Monday, 25. July 2016
18.11.2014
 
 

Anschlag auf Synagoge in Jerusalem: Mindestens fünf Tote

 

Palästinensische Extremisten haben eine Synagoge in Jerusalem während des Morgengebets angegriffen und mindestens fünf Israelis ermordet, so die »Welt«.

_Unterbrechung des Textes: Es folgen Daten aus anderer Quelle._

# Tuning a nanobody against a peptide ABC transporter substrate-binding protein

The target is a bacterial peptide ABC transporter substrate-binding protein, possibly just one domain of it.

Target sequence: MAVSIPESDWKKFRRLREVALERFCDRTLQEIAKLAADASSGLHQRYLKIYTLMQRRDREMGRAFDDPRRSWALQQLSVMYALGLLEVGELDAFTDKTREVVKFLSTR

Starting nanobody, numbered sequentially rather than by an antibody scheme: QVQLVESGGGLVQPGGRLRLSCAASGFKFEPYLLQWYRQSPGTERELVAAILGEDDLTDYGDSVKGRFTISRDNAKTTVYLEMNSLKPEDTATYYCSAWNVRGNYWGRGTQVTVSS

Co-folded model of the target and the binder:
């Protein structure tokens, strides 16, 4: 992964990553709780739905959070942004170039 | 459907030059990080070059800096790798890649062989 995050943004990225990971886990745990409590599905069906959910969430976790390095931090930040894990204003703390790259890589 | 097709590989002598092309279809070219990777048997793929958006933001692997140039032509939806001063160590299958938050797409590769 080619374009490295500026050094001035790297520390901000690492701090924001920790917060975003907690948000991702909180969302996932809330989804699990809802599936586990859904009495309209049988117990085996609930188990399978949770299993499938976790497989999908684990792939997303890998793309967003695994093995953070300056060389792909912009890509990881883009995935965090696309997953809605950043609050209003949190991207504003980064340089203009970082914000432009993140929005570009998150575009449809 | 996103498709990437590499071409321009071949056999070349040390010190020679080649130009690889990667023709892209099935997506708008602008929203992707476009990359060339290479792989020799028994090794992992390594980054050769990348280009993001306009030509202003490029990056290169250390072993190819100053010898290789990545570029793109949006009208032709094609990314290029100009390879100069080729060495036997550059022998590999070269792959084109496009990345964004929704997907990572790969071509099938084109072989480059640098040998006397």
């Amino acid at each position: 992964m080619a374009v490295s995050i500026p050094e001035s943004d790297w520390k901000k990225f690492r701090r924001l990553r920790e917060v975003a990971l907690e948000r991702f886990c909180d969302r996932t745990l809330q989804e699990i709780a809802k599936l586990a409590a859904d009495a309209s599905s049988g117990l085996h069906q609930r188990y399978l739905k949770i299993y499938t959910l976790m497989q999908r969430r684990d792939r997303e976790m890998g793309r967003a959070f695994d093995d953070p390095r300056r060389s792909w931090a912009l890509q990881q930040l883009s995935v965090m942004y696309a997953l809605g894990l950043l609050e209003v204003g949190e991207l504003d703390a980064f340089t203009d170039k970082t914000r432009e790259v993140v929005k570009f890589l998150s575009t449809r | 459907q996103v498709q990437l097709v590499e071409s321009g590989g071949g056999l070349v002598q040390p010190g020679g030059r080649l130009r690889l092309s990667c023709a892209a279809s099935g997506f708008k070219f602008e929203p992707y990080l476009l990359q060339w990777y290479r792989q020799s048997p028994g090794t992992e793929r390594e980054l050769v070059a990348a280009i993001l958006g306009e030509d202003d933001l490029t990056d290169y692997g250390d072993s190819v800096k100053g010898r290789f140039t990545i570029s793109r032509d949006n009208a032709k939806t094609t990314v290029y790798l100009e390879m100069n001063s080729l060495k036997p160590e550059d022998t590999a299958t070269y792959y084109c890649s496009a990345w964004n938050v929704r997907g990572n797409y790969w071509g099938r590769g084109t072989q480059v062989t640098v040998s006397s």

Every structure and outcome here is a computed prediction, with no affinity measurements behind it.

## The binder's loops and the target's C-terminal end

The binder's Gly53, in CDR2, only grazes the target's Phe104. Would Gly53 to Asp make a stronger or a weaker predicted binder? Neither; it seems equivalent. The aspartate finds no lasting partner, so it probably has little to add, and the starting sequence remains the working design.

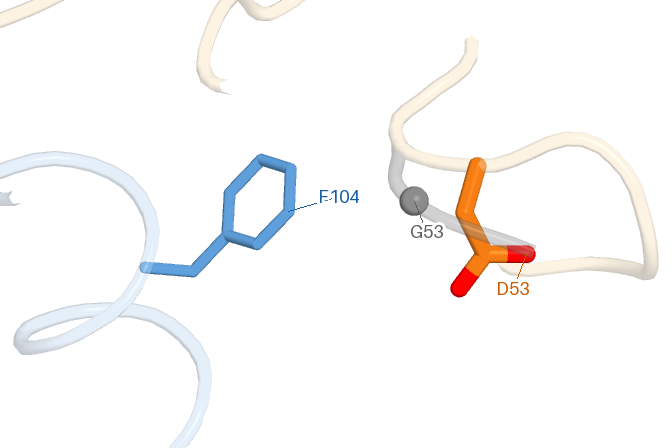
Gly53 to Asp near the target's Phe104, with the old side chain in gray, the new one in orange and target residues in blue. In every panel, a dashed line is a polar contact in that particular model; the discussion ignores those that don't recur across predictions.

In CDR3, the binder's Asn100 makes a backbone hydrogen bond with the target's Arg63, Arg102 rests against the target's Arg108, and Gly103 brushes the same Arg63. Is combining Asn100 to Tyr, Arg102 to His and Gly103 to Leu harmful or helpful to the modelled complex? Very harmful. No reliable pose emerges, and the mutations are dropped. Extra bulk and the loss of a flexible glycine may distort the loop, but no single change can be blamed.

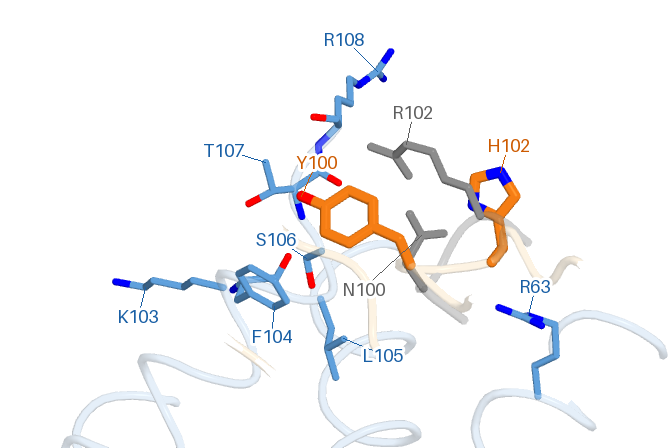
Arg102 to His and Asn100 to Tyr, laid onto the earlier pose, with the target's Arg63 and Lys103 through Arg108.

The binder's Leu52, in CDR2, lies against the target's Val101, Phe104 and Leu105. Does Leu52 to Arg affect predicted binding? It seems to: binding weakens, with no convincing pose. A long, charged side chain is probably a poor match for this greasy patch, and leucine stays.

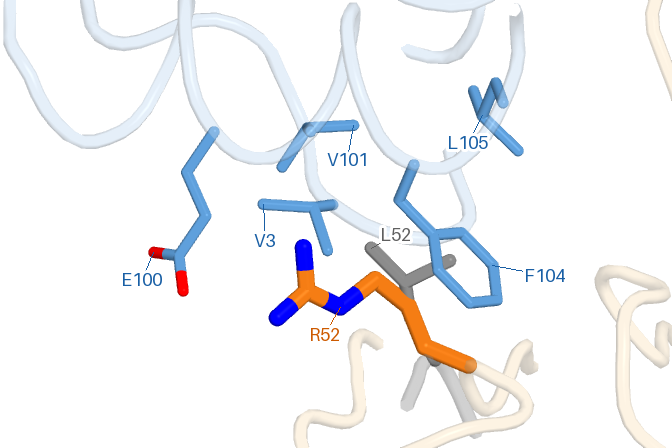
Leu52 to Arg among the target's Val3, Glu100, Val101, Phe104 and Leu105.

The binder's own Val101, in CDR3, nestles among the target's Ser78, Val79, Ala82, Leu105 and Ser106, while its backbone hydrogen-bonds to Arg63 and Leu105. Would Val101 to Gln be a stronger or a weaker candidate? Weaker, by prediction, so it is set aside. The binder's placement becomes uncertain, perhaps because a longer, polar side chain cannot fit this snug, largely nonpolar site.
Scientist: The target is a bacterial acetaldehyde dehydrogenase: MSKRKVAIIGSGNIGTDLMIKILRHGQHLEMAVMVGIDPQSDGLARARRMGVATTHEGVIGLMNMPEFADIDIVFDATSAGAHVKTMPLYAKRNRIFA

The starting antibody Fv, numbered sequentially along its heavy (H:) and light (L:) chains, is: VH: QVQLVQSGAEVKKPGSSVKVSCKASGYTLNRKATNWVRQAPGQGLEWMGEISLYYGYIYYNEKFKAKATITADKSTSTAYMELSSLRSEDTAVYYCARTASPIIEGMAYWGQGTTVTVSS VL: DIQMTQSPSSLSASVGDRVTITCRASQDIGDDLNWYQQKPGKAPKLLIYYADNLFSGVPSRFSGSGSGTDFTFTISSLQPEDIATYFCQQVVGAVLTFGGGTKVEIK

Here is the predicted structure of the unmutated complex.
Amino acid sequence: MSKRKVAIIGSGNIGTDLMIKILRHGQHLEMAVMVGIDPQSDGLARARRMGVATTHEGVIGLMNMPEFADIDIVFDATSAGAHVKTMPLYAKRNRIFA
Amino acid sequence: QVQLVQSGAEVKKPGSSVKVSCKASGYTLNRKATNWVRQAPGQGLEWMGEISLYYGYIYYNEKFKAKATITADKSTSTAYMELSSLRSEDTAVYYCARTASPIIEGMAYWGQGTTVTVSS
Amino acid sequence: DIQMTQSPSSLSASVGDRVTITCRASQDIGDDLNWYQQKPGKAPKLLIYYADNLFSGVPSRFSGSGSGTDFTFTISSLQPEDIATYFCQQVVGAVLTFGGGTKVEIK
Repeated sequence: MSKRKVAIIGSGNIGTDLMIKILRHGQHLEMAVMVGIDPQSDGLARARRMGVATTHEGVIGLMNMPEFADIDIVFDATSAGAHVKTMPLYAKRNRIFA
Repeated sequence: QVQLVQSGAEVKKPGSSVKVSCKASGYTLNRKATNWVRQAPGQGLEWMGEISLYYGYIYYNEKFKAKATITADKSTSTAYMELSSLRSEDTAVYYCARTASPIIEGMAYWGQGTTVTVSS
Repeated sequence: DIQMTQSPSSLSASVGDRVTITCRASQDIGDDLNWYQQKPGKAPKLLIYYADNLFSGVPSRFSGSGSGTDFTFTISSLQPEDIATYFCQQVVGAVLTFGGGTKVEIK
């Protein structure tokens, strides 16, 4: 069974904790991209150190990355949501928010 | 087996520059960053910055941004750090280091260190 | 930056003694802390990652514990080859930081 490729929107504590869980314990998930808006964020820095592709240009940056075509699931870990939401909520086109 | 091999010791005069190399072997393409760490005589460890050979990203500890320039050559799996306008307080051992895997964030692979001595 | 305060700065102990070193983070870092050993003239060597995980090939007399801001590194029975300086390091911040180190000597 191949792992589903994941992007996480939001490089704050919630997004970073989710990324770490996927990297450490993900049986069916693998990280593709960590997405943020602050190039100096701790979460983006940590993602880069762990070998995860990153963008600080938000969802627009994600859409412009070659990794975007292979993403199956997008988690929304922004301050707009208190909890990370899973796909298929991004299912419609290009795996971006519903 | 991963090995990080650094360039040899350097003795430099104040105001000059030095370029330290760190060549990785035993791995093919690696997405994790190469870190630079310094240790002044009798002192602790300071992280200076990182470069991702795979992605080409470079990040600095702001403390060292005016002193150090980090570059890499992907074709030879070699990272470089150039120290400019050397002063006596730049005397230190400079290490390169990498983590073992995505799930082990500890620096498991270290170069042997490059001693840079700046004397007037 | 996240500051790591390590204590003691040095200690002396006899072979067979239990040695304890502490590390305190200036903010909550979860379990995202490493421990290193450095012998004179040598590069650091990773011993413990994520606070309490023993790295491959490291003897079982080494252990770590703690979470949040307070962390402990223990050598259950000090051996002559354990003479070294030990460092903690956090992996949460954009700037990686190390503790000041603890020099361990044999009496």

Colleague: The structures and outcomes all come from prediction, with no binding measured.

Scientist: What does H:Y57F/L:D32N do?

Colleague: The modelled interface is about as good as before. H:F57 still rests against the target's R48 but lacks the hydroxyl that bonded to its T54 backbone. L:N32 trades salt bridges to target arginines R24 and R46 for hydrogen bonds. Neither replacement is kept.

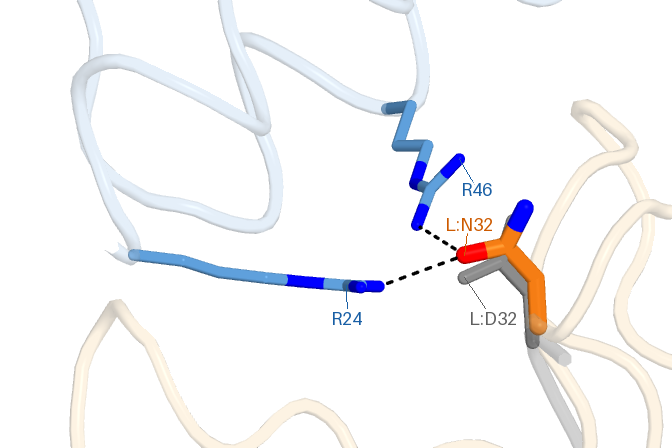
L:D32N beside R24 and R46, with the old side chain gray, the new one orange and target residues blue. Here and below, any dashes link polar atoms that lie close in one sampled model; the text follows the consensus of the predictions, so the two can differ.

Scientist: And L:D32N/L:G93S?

Die beiden Terroristen waren mit Pistole, Messer und Äxten bewaffnet. Ein Polizeioffizier, der sich zufällig in der Nähe des Tatorts befand, eilte zu Hilfe und erschoss die beiden Attentäter.

 

Die radikal-islamische Palästinenserorganisation Hamas begrüßte den Anschlag als »heroische Tat«. Hamas-Sprecher Muschir al-Masri sprach von einer »natürlichen Reaktion« auf die vermeintliche Ermordung eines arabischen Busfahrers durch jüdische Extremisten.

 

Am Sonntag war der Busfahrer tot im jüdischen Westteil Jerusalems aufgefunden worden. Die israelische Polizei geht von einem Selbstmord, die Familie jedoch von einem Mord durch jüdische Extremisten aus, so der »Focus«.

 

Hintergrund der seit Monaten anhaltenden Unruhen ist der Streit über den Zugang zum Tempelberg, berichtet das »Handelsblatt«. Für Muslime ist der Tempelberg »Haram al-Scharif« der drittheiligste Ort nach Mekka und Medina in Saudi-Arabien. Sie sind nach einer seit Jahrzehnten geltenden Regelung die einzigen, die auf der Hochfläche mit Felsendom und Al-Aksa-Moschee beten dürfen.

 

Den Juden ist der frühere Standort des biblischen Tempels ebenfalls heilig, und zwar in einem Maße, dass sie ihn eigentlich nicht betreten sollen.

 

Doch hatten zuletzt Fundamentalisten die Anhöhe gezielt besucht. Einige fordern den Wiederaufbau des Tempels. Daher gehen muslimische Gruppierungen davon aus, dass Israel langfristig die alleinige Kontrolle über die Stätte übernehmen wolle.

 

Wunder Punkt in dem Konflikt um Jerusalem ist auch der israelische Siedlungsbau im Osten der Stadt, den Israel 1967 erobert hatte.

 

Die immer neuen Bauprojekte drohen, die Verbindung zwischen Ostjerusalem und Westjordanland zu kappen. Die Palästinenser wollen dort und im Gazastreifen ihren eigenen Staat errichten und Jerusalem zur Hauptstadt machen.